Thiam was chairman of the Association of British Insurers between July 3, 2012, and October 1, 2014. Thiam is a member of the International Business Council of the World Economic Forum. He was a non-executive director of the French chemicals company Arkema until November 2009. In 2007, Thiam was elected INSEAD Alumnus of the Year by the Insead Alumnus Association. In 2009, he was nominated as one of "50 Alumni who changed the world" as part of the celebration of the 50th anniversary of INSEAD and its 38,000 graduates. He was ranked number one in both 2010 and 2011 by the annual publication the Powerlist, which ranks the 100 most influential Africans in the UK.

In July 2011, Thiam was awarded the rank of Chevalier of the Légion d'honneur by the French government in recognition of his significant contribution to civil life for more than 20 years. In 2013, he was awarded the Grand Prix de l’Économie, organised by Les Échos and Radio Classique, in partnership with law firm Freshfields Bruckhaus Deringer.

In July 2018, business and finance magazine Euromoney named Thiam "Banker of the Year 2018", citing his "radical three-year plan" that had "reinvented" Credit Suisse.

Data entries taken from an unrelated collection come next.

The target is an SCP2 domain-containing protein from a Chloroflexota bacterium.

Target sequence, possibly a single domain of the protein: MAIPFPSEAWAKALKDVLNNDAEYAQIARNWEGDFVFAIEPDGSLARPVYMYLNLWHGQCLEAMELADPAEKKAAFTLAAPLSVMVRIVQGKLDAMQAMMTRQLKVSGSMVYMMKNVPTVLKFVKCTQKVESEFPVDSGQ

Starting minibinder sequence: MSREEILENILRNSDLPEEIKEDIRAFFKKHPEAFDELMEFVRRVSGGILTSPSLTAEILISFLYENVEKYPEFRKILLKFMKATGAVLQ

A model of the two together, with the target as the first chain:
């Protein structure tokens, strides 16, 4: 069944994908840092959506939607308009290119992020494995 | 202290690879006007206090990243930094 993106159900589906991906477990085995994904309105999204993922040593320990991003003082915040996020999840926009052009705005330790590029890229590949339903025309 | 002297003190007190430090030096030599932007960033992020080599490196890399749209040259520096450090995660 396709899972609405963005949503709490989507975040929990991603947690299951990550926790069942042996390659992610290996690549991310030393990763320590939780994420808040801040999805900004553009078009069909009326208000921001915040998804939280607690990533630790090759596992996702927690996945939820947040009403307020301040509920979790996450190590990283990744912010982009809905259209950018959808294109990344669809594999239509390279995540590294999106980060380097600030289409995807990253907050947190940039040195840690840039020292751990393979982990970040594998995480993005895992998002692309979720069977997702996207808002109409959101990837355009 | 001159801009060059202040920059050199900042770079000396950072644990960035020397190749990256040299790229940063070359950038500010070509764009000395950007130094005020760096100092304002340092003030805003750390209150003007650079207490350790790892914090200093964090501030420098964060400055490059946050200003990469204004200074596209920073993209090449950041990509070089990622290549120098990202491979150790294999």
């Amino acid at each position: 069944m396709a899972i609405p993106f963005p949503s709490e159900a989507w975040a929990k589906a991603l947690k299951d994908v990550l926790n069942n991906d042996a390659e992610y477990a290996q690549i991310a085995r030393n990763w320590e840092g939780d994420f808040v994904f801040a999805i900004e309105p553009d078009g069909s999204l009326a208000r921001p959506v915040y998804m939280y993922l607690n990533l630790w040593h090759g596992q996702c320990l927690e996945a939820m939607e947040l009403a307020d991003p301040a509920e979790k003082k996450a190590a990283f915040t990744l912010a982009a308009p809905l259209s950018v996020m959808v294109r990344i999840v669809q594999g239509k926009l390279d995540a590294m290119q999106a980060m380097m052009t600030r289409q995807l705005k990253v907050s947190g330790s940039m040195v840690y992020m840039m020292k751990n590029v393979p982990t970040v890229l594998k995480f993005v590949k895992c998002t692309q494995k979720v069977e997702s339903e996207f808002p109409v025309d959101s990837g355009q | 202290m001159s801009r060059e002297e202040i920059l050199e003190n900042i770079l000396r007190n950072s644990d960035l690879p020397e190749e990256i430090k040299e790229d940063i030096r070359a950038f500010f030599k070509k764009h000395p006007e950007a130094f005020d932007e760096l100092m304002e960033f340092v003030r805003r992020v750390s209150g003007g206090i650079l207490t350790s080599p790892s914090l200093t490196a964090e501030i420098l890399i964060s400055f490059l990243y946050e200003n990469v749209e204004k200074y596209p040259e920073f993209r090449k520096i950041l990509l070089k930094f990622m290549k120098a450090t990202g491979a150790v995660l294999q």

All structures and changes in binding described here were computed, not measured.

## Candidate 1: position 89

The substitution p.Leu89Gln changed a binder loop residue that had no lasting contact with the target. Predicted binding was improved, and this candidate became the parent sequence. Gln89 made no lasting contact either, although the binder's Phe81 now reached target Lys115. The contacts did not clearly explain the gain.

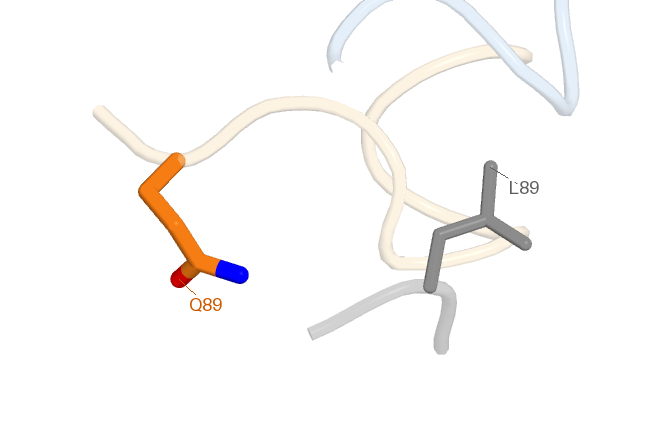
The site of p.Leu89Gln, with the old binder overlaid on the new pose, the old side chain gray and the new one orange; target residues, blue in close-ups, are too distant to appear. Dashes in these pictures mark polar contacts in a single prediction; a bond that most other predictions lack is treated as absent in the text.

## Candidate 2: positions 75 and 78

== 2025 Ivorian presidential election ==
On February 7, 2025, Thiam announced that he had renounced his French nationality in order to be eligible for the 2025 Ivorian presidential election scheduled in October. On April 18, 2025, he was unanimously nominated by the Democratic Party of Ivory Coast – African Democratic Rally (PDCI) to be its candidate in the election. On 22 April he was removed from the electoral roll, with a court saying that he had forfeited his Ivorian citizenship when he acquired French citizenship in 1987. However, Thiam has challenged the decision. A legal expert explained that Thiam was born a dual national under French law, and the Ivorian Bar Association warned against the politicization of the judiciary. He was not included in the final list of candidates released on 4 June.

Amid growing controversy, Ivorian authorities clarified that Thiam had regained Ivorian citizenship in 2025 following his formal renunciation of French citizenship that same year. In May 2025, Thiam was removed from the electoral roll, effectively making him ineligible for the election. On 12 May, Thiam resigned as leader of the PDCI. On 14 May, Thiam, the sole candidate, was re-elected as PDCI president with more than 99% of the vote. PDCI political bureau member Valérie Yapo did filed a legal challenge against Thiam's election of 2023 based on his citizenship issues, which was dismissed on 22 May 2025.

In September 2025, his candidacy to the presidential election was rejected by the constitutional council.

==Personal life==
Tidjane was married to Annette Anthony Thiam, an African-American lawyer who used to work for Joe Biden, and they have two sons. Tidjane's eldest son Bilal Thiam died of cancer in May 2020 at the age of 24.

Tidjane and Annette separated in 2015, and divorced in 2016. He speaks English, French, and German fluently.